Begin with the first line of the listing and quote every line through the one containing "A model of the"; give only those lines.

◆ **Records provided**
+---+
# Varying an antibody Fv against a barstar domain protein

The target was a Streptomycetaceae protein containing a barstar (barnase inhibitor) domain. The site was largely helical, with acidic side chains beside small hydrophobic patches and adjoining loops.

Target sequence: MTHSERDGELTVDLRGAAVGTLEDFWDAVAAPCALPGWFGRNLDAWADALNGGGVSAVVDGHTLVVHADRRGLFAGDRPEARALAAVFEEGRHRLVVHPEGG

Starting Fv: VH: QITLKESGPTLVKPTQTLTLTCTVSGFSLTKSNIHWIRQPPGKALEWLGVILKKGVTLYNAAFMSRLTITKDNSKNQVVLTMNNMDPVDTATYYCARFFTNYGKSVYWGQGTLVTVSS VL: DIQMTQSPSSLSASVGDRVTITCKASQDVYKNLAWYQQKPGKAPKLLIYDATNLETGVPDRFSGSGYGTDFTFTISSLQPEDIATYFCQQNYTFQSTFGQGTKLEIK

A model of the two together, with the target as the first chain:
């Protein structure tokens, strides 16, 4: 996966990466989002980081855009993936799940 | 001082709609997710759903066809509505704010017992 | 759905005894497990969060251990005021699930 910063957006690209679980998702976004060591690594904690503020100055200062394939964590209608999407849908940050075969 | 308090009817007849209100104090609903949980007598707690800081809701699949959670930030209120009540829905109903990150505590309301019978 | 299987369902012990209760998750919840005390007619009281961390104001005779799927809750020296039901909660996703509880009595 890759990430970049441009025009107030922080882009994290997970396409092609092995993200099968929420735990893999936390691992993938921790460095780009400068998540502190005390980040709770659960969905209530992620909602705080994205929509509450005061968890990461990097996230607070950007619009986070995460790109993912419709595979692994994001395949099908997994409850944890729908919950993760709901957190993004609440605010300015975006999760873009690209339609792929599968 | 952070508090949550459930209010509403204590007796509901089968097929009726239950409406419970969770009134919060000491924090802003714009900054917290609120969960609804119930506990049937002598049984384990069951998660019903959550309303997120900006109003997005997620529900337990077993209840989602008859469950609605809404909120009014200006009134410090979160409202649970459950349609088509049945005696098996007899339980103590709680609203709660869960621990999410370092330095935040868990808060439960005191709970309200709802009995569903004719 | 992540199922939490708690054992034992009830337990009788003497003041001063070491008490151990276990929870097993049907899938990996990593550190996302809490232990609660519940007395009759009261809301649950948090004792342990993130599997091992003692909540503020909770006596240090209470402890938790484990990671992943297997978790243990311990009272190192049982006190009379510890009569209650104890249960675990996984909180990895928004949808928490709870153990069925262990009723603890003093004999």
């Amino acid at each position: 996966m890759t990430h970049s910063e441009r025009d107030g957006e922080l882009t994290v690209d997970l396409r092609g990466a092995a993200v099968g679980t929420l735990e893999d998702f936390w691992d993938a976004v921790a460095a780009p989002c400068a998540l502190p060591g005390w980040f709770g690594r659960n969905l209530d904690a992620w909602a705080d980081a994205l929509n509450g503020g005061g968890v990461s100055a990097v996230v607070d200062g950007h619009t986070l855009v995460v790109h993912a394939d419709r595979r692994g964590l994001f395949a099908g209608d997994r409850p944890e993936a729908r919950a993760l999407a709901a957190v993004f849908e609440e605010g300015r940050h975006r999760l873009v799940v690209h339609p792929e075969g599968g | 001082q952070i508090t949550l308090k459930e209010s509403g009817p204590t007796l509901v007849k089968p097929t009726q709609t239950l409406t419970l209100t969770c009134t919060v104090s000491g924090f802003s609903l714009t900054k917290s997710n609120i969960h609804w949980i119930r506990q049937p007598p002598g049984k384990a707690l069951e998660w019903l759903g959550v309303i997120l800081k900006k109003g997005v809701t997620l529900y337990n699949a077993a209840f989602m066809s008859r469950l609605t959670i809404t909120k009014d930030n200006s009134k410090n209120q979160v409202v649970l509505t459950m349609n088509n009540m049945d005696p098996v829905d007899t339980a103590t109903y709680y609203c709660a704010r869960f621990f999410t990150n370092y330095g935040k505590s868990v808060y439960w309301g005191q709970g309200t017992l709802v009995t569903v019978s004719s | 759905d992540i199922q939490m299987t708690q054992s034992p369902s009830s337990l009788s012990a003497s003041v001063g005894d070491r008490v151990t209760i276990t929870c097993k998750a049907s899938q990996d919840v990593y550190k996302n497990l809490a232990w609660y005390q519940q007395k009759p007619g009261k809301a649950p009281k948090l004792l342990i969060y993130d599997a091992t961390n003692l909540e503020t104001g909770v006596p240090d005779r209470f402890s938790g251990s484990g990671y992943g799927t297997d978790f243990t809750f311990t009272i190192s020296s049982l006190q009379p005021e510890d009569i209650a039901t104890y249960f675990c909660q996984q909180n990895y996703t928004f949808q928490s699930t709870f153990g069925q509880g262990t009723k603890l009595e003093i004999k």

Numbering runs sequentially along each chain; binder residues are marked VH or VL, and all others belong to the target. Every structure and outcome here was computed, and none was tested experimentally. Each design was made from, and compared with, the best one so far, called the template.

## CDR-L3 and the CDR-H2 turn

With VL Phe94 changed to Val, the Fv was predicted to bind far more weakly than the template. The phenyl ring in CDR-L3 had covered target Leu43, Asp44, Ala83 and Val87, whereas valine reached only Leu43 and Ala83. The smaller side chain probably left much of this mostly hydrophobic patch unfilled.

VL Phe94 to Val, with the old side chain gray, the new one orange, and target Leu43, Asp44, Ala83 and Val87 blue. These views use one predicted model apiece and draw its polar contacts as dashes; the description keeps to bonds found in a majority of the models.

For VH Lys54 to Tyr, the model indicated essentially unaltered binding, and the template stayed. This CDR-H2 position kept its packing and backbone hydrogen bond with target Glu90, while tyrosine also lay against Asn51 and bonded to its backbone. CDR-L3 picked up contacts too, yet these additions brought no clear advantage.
+---+
◆ **The completed task**
# Varying an antibody Fv against a barstar domain protein

The target was a Streptomycetaceae protein containing a barstar (barnase inhibitor) domain. The site was largely helical, with acidic side chains beside small hydrophobic patches and adjoining loops.

Target sequence: MTHSERDGELTVDLRGAAVGTLEDFWDAVAAPCALPGWFGRNLDAWADALNGGGVSAVVDGHTLVVHADRRGLFAGDRPEARALAAVFEEGRHRLVVHPEGG

Starting Fv: VH: QITLKESGPTLVKPTQTLTLTCTVSGFSLTKSNIHWIRQPPGKALEWLGVILKKGVTLYNAAFMSRLTITKDNSKNQVVLTMNNMDPVDTATYYCARFFTNYGKSVYWGQGTLVTVSS VL: DIQMTQSPSSLSASVGDRVTITCKASQDVYKNLAWYQQKPGKAPKLLIYDATNLETGVPDRFSGSGYGTDFTFTISSLQPEDIATYFCQQNYTFQSTFGQGTKLEIK

A model of the two together, with the target as the first chain:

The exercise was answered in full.